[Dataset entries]
◇ ◇ ◇ ◇ ◇

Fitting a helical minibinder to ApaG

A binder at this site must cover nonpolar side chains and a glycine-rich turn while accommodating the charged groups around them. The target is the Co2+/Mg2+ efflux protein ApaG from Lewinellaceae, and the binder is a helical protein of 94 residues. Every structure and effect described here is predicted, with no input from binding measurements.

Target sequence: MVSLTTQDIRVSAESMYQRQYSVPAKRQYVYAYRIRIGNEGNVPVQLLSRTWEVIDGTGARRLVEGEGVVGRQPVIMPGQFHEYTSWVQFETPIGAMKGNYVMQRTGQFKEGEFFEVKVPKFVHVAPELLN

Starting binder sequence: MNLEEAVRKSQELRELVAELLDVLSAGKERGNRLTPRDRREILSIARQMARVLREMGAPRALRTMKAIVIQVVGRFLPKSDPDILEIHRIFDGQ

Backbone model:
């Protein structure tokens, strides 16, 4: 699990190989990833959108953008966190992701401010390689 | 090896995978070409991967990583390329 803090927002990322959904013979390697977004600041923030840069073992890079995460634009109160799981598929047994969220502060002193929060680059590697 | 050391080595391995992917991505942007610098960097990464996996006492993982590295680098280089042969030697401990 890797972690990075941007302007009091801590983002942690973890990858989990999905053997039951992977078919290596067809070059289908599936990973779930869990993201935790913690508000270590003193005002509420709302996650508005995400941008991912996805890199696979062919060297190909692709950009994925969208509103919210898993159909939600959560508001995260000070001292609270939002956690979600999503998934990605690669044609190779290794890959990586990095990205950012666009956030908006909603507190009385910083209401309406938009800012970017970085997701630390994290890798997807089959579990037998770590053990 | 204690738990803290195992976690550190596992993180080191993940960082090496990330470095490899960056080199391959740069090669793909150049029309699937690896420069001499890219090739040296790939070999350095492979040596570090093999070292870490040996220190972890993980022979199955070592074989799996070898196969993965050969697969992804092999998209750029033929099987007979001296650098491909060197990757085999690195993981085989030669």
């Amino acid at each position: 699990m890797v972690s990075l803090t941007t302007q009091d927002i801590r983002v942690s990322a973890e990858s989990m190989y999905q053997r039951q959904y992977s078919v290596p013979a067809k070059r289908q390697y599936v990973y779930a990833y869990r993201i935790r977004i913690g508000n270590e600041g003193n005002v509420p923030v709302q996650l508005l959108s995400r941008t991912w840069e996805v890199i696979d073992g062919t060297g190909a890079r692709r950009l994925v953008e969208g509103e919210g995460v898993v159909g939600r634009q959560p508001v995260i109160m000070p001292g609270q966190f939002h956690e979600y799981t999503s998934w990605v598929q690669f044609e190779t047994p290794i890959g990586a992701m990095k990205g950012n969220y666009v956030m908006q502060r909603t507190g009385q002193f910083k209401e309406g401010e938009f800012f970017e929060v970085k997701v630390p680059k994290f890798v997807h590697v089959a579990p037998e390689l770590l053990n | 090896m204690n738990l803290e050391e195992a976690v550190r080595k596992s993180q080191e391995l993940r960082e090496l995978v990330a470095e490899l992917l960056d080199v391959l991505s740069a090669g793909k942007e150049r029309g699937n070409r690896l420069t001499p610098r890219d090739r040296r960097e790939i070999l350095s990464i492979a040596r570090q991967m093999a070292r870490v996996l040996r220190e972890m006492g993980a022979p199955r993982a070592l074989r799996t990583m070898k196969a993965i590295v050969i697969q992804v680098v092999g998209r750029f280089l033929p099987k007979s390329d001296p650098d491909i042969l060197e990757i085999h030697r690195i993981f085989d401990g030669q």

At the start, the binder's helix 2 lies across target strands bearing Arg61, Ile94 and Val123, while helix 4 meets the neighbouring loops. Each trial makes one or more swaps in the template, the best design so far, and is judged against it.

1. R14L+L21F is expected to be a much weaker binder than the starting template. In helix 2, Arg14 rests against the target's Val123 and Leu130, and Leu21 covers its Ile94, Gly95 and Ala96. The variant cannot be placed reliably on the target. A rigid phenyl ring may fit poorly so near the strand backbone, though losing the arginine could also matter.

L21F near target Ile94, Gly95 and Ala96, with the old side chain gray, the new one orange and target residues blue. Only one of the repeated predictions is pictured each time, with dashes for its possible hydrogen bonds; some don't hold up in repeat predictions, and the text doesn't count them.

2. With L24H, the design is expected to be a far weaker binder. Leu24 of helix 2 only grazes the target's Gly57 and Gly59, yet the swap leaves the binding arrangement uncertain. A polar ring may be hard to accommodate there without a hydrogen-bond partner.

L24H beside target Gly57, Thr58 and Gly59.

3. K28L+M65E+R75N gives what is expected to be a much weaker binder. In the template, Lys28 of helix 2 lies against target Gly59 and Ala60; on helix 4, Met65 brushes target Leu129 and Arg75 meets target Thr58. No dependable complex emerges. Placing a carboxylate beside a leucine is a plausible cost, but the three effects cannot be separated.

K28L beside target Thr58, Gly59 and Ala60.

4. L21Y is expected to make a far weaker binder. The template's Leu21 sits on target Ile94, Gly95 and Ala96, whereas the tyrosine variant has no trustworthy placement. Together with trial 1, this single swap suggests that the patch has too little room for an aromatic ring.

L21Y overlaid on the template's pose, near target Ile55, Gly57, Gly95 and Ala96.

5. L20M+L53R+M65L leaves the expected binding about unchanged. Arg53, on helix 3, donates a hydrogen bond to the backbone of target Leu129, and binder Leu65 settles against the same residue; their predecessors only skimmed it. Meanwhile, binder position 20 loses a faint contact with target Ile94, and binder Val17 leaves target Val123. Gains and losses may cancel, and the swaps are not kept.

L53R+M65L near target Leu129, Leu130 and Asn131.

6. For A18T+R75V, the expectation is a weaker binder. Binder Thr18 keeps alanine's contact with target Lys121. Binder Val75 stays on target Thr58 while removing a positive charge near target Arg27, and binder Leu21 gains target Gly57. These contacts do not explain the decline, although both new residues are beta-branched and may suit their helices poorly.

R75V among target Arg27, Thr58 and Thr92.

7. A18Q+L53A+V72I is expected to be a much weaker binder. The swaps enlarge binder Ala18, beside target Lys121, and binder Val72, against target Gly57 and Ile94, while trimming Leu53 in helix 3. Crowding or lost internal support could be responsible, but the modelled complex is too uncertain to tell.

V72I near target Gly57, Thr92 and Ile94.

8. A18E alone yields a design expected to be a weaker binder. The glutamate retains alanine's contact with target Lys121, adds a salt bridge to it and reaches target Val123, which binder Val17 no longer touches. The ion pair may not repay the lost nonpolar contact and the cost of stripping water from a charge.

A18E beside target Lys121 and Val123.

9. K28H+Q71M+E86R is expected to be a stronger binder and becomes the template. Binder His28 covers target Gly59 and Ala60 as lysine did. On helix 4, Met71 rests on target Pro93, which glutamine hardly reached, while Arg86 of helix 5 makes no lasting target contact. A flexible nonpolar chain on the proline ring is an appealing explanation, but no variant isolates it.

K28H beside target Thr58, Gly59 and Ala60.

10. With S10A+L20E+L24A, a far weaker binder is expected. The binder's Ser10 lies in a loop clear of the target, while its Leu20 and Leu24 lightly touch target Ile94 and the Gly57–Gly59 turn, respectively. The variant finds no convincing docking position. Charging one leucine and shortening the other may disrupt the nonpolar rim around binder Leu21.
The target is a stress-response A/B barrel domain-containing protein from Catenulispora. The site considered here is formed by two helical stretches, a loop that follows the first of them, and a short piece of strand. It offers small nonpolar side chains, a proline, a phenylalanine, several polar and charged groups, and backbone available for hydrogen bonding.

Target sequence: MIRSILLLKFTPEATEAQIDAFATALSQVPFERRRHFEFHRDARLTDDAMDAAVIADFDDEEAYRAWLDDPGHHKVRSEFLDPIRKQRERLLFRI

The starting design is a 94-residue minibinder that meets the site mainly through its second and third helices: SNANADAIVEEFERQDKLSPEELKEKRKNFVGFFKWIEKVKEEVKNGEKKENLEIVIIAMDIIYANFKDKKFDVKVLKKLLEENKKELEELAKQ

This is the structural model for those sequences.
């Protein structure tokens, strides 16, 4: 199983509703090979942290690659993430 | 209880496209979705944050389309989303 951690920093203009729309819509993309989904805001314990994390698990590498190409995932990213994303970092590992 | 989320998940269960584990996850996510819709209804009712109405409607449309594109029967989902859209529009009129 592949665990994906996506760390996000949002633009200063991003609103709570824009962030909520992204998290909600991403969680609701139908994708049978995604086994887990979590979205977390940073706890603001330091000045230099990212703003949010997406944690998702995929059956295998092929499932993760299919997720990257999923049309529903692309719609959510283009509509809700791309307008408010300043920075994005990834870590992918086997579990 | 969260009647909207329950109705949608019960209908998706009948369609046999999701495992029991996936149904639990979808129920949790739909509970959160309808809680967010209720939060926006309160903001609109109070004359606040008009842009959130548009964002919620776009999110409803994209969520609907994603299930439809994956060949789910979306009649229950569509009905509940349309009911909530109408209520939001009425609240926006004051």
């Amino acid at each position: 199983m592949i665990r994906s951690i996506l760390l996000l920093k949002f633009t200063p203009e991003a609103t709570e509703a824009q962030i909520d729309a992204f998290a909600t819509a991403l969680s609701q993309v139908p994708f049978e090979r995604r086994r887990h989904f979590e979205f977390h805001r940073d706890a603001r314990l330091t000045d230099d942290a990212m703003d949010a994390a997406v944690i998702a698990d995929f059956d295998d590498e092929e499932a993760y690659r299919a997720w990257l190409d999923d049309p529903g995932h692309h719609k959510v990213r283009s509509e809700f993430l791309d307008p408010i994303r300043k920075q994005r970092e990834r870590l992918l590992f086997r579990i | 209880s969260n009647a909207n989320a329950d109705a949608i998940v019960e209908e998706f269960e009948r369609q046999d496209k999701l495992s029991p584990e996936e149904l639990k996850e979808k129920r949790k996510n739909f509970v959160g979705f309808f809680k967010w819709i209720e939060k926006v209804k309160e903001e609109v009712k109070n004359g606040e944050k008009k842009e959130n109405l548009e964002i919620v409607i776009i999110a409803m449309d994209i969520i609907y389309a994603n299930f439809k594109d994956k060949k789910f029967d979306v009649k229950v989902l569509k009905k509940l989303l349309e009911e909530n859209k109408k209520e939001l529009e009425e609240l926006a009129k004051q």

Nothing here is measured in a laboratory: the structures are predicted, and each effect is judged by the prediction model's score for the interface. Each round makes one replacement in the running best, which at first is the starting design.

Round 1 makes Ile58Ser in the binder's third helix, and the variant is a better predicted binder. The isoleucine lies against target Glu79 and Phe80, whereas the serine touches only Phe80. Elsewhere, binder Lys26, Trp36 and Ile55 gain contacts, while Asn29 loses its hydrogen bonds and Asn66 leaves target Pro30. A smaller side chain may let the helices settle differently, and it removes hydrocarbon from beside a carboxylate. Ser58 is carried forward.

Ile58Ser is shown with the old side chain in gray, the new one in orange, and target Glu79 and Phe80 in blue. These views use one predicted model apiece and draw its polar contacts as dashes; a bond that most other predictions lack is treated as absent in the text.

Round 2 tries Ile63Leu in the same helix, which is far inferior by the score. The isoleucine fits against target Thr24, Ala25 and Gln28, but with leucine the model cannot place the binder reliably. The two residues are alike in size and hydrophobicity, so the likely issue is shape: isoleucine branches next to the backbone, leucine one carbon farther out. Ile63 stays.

◇ ◇ ◇ ◇ ◇

> _What needs to be done_
Beginning at the line with "L24H beside target Gly57, Thr58 and Gly59." and ending at the line with "L53R+M65L near target", reproduce each line of the data above exactly, and add no other lines.

> _Task answer_
L24H beside target Gly57, Thr58 and Gly59.

3. K28L+M65E+R75N gives what is expected to be a much weaker binder. In the template, Lys28 of helix 2 lies against target Gly59 and Ala60; on helix 4, Met65 brushes target Leu129 and Arg75 meets target Thr58. No dependable complex emerges. Placing a carboxylate beside a leucine is a plausible cost, but the three effects cannot be separated.

K28L beside target Thr58, Gly59 and Ala60.

4. L21Y is expected to make a far weaker binder. The template's Leu21 sits on target Ile94, Gly95 and Ala96, whereas the tyrosine variant has no trustworthy placement. Together with trial 1, this single swap suggests that the patch has too little room for an aromatic ring.

L21Y overlaid on the template's pose, near target Ile55, Gly57, Gly95 and Ala96.

5. L20M+L53R+M65L leaves the expected binding about unchanged. Arg53, on helix 3, donates a hydrogen bond to the backbone of target Leu129, and binder Leu65 settles against the same residue; their predecessors only skimmed it. Meanwhile, binder position 20 loses a faint contact with target Ile94, and binder Val17 leaves target Val123. Gains and losses may cancel, and the swaps are not kept.

L53R+M65L near target Leu129, Leu130 and Asn131.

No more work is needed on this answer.